I am the goddess of the gateway , it agreed. The Hecate, the three Fates of your life and every other. And you feel it happening, Weir. How the Black is changing. You feel the poison rising on the tide.

“Yes…” Pete realized she sounded stoned, high and dreamy. “I feel the tide.” She was cold, couldn’t feel her fingers or face any longer, as if she were losing blood from a mortal wound. An insidious presence, the source of the cold, suggested the voice of the owl was right. The Black had always been a dangerous place for those like her, but now it was different. Necromancers were working spells in the open, murdering people without pause. Demons were snatching souls out of the air like a hawk strikes a dove. The dead were restless and awake. Jack was locked in the vaults of Hell. “Yes,” Pete said again, still echoing in her own ears as if she’d chased a handful of Vicodin with a cup of absinthe. “I feel the tide.” She couldn’t move, couldn’t even try to force a scream as the Hecate’s voice and cold, bloodless presence filled the reservoirs of her talent and held her in thrall like the worst of the old silver screen vampires.
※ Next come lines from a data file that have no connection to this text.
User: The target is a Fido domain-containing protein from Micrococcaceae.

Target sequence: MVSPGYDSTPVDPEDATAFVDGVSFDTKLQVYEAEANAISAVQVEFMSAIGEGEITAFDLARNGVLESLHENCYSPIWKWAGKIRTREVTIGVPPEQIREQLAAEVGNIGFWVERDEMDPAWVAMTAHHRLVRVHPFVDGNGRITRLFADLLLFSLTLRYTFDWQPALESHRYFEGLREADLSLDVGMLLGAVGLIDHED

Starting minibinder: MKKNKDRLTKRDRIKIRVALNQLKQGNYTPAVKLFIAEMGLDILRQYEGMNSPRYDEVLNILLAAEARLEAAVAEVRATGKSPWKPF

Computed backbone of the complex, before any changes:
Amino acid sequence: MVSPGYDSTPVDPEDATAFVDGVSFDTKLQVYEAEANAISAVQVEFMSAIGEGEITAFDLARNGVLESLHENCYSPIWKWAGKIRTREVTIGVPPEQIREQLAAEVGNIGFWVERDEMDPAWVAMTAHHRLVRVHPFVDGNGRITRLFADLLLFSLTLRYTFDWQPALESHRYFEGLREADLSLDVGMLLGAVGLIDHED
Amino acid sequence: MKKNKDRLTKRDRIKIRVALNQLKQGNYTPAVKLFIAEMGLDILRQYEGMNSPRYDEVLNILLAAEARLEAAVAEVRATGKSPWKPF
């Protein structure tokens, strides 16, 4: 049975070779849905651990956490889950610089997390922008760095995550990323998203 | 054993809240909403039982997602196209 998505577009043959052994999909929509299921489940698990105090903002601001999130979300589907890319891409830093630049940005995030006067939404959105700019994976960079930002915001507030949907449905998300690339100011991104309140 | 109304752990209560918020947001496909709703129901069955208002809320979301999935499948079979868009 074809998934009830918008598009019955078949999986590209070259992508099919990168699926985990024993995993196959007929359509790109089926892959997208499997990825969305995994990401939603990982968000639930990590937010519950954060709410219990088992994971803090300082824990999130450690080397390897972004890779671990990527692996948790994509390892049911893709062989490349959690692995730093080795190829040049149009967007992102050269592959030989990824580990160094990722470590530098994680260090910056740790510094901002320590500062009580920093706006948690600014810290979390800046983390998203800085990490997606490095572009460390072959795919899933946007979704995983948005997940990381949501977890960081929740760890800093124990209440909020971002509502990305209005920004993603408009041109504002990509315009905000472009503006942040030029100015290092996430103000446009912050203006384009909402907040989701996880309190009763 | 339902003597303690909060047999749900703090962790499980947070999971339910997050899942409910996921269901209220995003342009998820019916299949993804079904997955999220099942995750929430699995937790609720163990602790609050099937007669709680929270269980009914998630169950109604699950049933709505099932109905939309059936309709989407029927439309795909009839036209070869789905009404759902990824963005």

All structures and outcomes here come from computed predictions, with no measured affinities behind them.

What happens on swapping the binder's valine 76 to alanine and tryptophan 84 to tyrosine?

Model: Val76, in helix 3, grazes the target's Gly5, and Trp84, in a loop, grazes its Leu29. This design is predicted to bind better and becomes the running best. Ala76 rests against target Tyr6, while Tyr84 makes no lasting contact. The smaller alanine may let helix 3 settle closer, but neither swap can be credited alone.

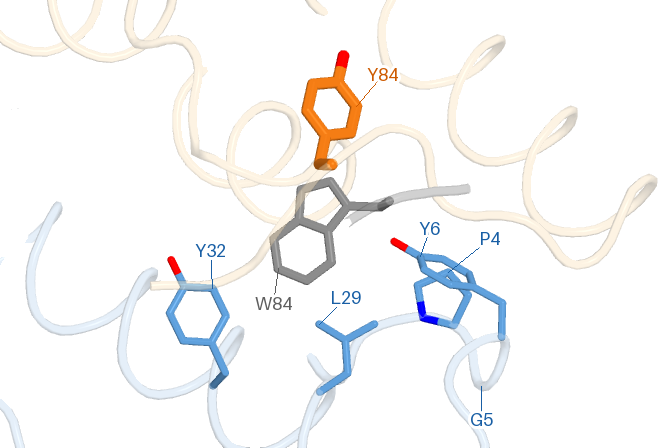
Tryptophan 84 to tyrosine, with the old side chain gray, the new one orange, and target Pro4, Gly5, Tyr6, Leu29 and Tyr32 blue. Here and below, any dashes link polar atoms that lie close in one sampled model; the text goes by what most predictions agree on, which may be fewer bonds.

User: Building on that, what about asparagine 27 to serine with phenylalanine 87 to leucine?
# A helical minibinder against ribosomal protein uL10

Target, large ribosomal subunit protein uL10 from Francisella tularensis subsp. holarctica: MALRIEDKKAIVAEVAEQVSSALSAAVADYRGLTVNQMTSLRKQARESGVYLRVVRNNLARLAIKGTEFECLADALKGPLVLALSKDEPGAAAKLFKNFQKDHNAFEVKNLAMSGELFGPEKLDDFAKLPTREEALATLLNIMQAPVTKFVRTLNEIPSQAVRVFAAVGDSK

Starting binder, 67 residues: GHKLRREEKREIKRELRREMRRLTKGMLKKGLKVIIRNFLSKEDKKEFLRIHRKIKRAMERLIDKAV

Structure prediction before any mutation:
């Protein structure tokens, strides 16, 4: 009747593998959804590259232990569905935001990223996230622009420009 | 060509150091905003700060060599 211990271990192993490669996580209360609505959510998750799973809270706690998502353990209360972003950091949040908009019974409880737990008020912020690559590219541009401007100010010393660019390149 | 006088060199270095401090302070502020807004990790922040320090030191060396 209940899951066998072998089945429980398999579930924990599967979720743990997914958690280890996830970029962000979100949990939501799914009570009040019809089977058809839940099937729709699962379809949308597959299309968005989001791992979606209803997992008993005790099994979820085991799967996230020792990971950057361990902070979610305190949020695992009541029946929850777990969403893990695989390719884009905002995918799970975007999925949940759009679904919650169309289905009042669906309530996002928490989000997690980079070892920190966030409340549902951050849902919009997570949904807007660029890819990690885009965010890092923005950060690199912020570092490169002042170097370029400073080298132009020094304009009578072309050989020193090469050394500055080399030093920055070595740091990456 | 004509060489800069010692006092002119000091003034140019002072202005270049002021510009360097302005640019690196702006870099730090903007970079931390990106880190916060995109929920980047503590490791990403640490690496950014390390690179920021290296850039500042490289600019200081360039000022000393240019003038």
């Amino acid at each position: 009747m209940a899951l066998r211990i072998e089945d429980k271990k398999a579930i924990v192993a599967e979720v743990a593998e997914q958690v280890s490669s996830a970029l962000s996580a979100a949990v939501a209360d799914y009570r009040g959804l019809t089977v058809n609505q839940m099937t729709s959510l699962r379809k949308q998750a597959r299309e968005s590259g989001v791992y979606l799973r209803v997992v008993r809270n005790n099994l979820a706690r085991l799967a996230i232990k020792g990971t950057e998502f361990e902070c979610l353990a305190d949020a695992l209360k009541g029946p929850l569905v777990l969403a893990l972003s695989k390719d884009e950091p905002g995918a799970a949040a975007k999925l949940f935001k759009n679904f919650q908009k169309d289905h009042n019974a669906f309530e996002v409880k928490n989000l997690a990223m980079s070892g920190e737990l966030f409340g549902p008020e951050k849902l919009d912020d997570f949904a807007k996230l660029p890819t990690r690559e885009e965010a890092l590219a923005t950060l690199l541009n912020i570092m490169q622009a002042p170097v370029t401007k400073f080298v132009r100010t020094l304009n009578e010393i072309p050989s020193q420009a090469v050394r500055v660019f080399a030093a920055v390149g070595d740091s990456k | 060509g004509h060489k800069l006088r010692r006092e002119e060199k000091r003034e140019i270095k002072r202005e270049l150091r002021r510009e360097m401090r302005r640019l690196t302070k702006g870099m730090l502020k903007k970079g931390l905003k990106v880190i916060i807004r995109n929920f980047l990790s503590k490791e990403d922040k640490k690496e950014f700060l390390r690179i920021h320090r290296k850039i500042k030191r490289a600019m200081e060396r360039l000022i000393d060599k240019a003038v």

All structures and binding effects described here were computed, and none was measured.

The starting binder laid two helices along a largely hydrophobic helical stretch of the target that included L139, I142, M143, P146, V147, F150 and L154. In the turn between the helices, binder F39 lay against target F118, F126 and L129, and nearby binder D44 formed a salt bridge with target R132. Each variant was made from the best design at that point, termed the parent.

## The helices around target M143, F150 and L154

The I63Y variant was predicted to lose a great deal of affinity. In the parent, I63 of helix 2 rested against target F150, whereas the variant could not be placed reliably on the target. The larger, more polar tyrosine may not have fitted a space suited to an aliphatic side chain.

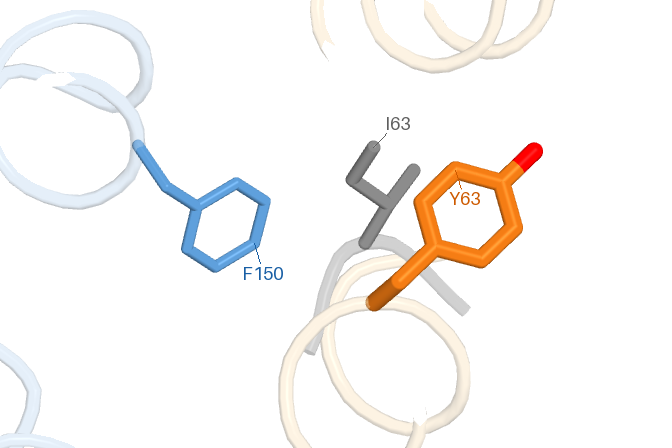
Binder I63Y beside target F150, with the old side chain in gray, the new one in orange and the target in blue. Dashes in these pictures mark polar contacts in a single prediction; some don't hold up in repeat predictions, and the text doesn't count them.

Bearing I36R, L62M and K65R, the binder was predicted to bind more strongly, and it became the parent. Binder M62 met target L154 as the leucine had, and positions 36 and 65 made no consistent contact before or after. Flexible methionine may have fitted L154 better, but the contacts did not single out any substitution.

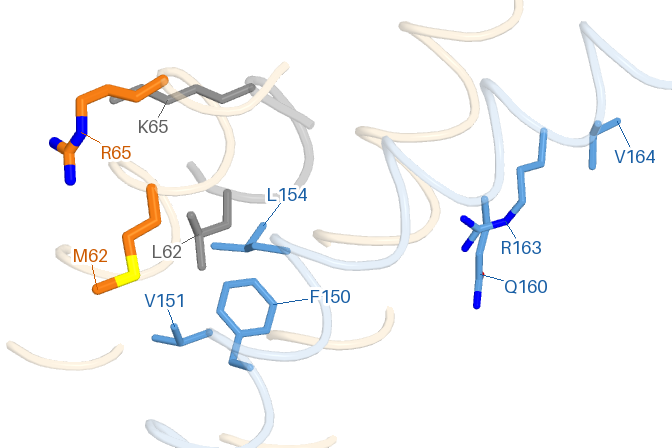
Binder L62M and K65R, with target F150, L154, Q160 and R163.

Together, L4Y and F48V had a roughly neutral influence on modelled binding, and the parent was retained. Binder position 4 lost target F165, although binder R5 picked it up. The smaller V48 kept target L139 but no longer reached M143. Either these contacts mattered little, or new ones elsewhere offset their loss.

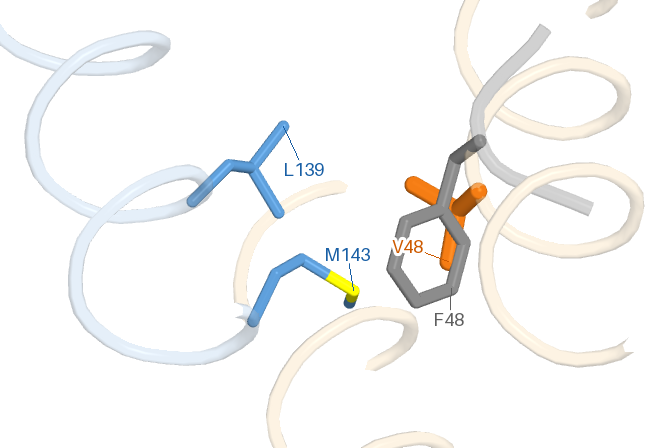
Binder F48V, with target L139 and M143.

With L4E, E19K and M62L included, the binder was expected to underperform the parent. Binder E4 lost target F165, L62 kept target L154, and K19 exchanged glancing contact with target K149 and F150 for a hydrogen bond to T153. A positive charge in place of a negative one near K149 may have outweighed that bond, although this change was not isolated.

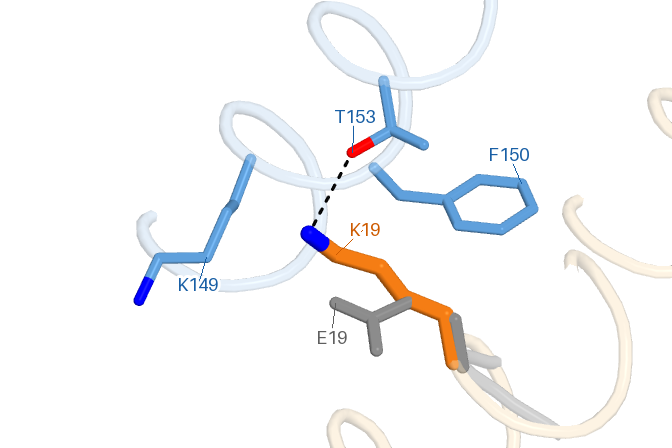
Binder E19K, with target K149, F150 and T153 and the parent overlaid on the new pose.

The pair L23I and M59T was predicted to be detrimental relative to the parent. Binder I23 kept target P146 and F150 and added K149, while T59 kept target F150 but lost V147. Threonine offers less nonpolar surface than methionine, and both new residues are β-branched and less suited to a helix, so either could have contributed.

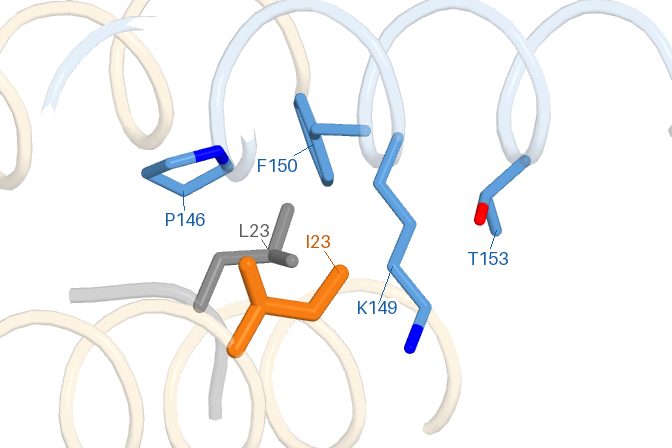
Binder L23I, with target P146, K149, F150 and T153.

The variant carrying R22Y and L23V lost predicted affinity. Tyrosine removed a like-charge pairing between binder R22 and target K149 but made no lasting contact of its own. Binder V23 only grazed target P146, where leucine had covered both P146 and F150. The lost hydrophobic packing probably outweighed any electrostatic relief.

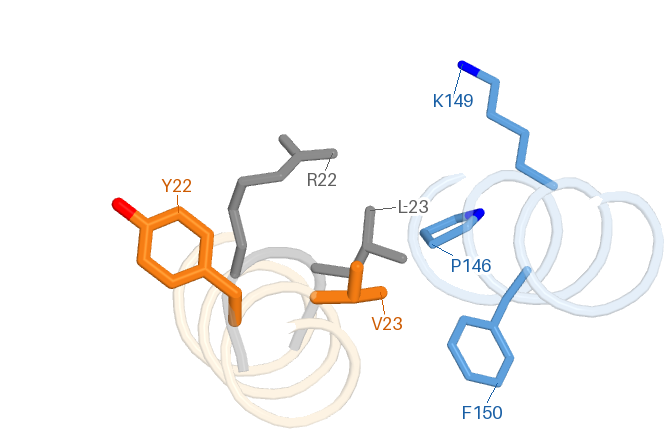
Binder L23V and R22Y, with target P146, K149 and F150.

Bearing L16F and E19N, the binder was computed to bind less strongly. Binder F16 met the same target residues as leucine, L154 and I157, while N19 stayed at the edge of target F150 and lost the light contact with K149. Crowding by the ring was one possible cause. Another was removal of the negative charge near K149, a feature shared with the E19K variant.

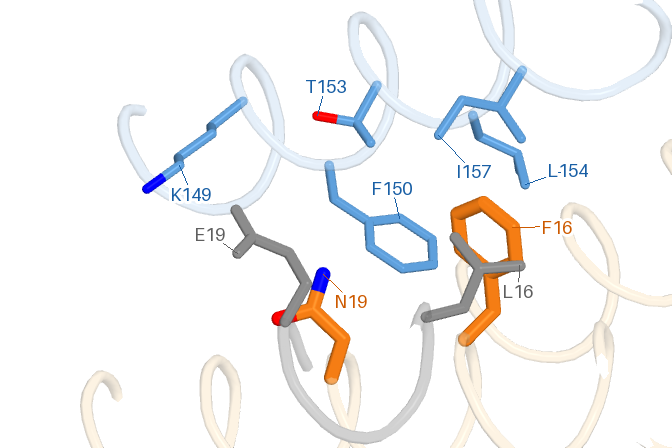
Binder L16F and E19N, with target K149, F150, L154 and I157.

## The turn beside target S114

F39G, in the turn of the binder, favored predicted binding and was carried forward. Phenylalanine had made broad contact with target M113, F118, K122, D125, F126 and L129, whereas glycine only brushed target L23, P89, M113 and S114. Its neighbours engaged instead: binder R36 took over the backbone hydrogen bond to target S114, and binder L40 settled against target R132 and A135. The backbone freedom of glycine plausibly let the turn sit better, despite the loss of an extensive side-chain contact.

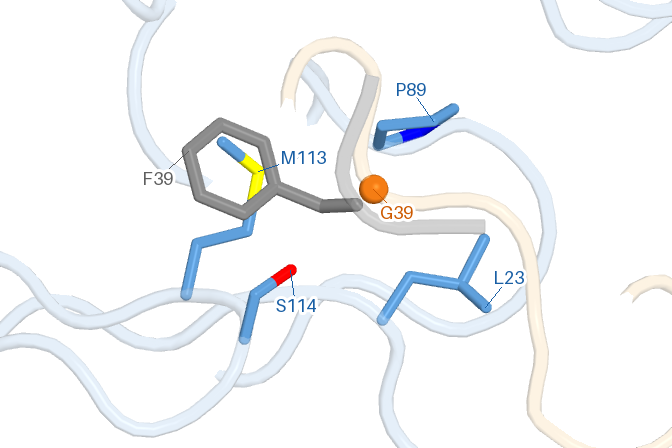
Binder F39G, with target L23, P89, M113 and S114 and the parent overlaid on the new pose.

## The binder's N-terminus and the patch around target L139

You must do what is required, Weir. Before the tide drowns all things, you must do what you were born to. Keep the seasons turning. The dead resting. The gateways impassable. If the gateways fall, the sea rushes in. This, you must never allow.

“What…” Pete swallowed, throat thick and her air slow. “What do you ask of me?” she mumbled at the owl, even though what she really wanted to do was chuck an especially heavy grimoire at the bloody thing and drop it in a heap down into the alley for attacking her with her own talent.

The owl spread its wings for balance, never blinking its gold eyes as it stared through her. What has always been your born task, Weir. Kill the crow-mage. Stop the Hag.

“I don’t understand…” Pete started, but in a flash of silver feathers the owl took flight.

You will.

Pete came back to her own body as if she’d been thrown, going off balance and sitting down hard, her ankle twisting under her. “Ow!” she shouted. “Fuck me!”

The window ledge was empty. The light in the chandelier was buzzing happily on. Her Parliament had gone to ash in the tray, and her ankle throbbed like a small, determined rodent was gnawing it for sustenance. Pete put her hands on her face, still numb as her skull throbbed with residual power. She was chilled and damp, as if she’d just stood in a rain. She let herself be still for a moment, just feel the floor under her and the warmth returning to her skin.